In Falchi, Lucchese, Orlando, Perego, and Rabitti (2009) we investigated an important characteristic of our similarity cache for CBIR systems: its robustness with respect to the near-duplicate images. A popular image has in fact thousands of slightly different versions in the Web. In case of near-duplicate queries, that are variants of previously cached queries, our similarity cache can return high-quality answers, namely approximate hits, without querying the CBIR back-end.

The experimental setting exploited for testing and evaluating our similarity cache is unique in the panorama of multimedia search. We refer to a real CBIR system, which indexes five MPEG-7 visual descriptors (Scalable Color, Color Structure, Color Layout, Edge Histogram, Homogeneous Texture) of a collection of 100 millions of Flickr photos. The set of visual descriptors associated with this image collection is publicly available for research purposes (CoPhIR: Content-based Photo Image Retrieval Test-Collection (Bolettieri et al., 2009)¹).

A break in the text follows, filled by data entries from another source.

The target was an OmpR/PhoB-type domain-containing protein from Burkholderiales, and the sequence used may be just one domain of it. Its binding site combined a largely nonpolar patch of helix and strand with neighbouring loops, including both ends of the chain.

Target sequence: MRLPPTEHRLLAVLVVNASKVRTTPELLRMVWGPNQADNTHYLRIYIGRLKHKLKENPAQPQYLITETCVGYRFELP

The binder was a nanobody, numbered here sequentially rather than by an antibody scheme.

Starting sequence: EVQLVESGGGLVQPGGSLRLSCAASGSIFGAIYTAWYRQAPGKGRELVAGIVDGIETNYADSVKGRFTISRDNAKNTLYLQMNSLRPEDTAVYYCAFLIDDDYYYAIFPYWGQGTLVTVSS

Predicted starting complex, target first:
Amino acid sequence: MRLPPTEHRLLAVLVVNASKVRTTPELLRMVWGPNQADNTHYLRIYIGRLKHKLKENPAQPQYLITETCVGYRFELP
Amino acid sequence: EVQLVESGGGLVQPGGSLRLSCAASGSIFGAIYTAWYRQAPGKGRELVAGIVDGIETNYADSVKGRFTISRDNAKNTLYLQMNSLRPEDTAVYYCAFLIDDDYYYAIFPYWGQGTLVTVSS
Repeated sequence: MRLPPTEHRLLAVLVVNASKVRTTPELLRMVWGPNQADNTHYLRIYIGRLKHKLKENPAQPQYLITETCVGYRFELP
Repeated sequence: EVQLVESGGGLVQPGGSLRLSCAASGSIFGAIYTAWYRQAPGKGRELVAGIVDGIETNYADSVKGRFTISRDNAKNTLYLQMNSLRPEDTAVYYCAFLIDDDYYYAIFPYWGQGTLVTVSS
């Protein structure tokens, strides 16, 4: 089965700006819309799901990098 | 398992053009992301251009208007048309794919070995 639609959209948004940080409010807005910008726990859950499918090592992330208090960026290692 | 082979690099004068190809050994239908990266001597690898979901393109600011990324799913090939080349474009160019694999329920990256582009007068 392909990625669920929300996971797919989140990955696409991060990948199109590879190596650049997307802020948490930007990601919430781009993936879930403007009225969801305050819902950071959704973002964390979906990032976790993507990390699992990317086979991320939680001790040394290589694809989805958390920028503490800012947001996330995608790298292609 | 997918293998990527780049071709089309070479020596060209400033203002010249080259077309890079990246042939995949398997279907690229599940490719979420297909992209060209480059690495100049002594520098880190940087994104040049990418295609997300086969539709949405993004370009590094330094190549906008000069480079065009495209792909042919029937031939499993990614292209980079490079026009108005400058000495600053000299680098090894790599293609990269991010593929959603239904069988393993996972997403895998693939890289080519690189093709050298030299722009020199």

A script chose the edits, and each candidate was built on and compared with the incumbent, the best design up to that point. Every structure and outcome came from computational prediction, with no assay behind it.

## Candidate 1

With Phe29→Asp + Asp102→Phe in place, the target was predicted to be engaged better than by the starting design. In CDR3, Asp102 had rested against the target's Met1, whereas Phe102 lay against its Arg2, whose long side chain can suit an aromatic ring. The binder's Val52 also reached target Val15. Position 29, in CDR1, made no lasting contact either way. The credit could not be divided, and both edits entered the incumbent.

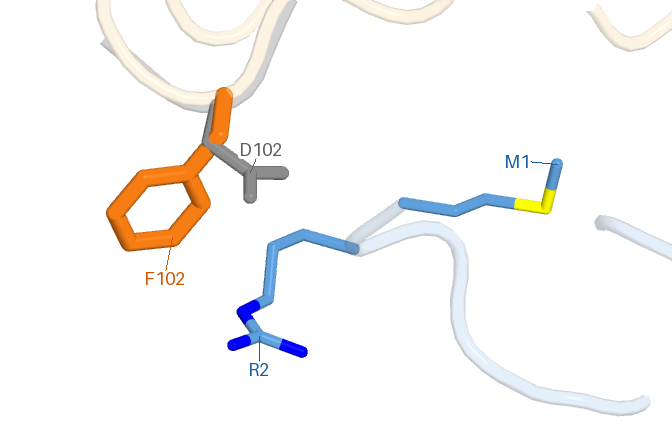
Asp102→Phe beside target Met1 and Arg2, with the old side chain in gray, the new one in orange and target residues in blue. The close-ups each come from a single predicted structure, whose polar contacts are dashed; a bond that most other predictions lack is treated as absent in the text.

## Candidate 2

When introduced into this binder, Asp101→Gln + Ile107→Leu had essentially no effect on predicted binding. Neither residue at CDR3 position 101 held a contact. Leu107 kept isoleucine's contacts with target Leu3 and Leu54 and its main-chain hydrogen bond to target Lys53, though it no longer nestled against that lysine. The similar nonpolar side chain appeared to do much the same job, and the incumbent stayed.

The CBIR is MUFIN Image Search,² where query images can be either internal or external images – i.e. images belonging to the indexed CoPhIR collection or uploaded by the user.

We analyzed a log of the queries submitted to MUFIN CBIR system between March 20th and October 28th, 2009, with the aim of devising common patterns of user behaviors that can be exploited to better understand user desiderata, improve the design of a large-scale CBIR system and its caching system, and tune its performance. To the best of our knowledge, no similar analysis was conducted before on such kind of query logs. Even if this query log is not huge if compared to the size of commonly studied query logs of Web Search engines, it can be considered representative of Web user behavior. The log in fact records 65,063 queries issued during 5004 sessions by 3390 distinct users. We experimentally show that the distribution of topic popularity existing for text queries (Fagni et al., 2006, Silvestri, 2010) is confirmed to some extent also for content-based image queries. In particular a high level of locality and of self-similarity can be found in the results of the queries submitted by the same and different users during their search sessions, so that the distribution of the popularity of such results is highly skewed. Moreover, we mined from the log of the MUFIN system providing the novel content-based similarity search paradigm, the most common behaviors of users, and measured their preferences for using similarity and/or text queries.

Moreover, we exploited the large experimental setting illustrated above, the MUFFIN query log and the CoPhIR collection, in order to evaluate carefully our similarity caching strategy. To this end we collected, for each similarity query in the log, the Top-200 exact closest results present in the CoPhIR collection, and used them as a sort of ground truth to estimate the quality of the approximate results returned by our cache, and thus to evaluate the actual benefits of using the cache in terms of improved query throughput and approximation error. It is worth mentioning that the preliminary conclusions reported in Falchi et al., 2008, Falchi et al., 2009, where we exploited a synthetic query log and a smaller image database, were not only confirmed but made remarkably stronger: our caching strategy behaves much better with a larger database and a real-life query log.

The rest of the paper is organized as follows. Section 2 reviews related work, while Section 3 discusses the results of the analysis conducted on the query log recording the content-based similarity queries issued by Web users to the MUFIN Image Search system. In Section 4 the issues related to caching the results of similarity search queries are outlined, and the framework for evaluating the efficiency and effectiveness is presented. Section 5 describes experimental settings, and reports on the results of the experiments conducted. Finally, Section 6 draws some conclusions.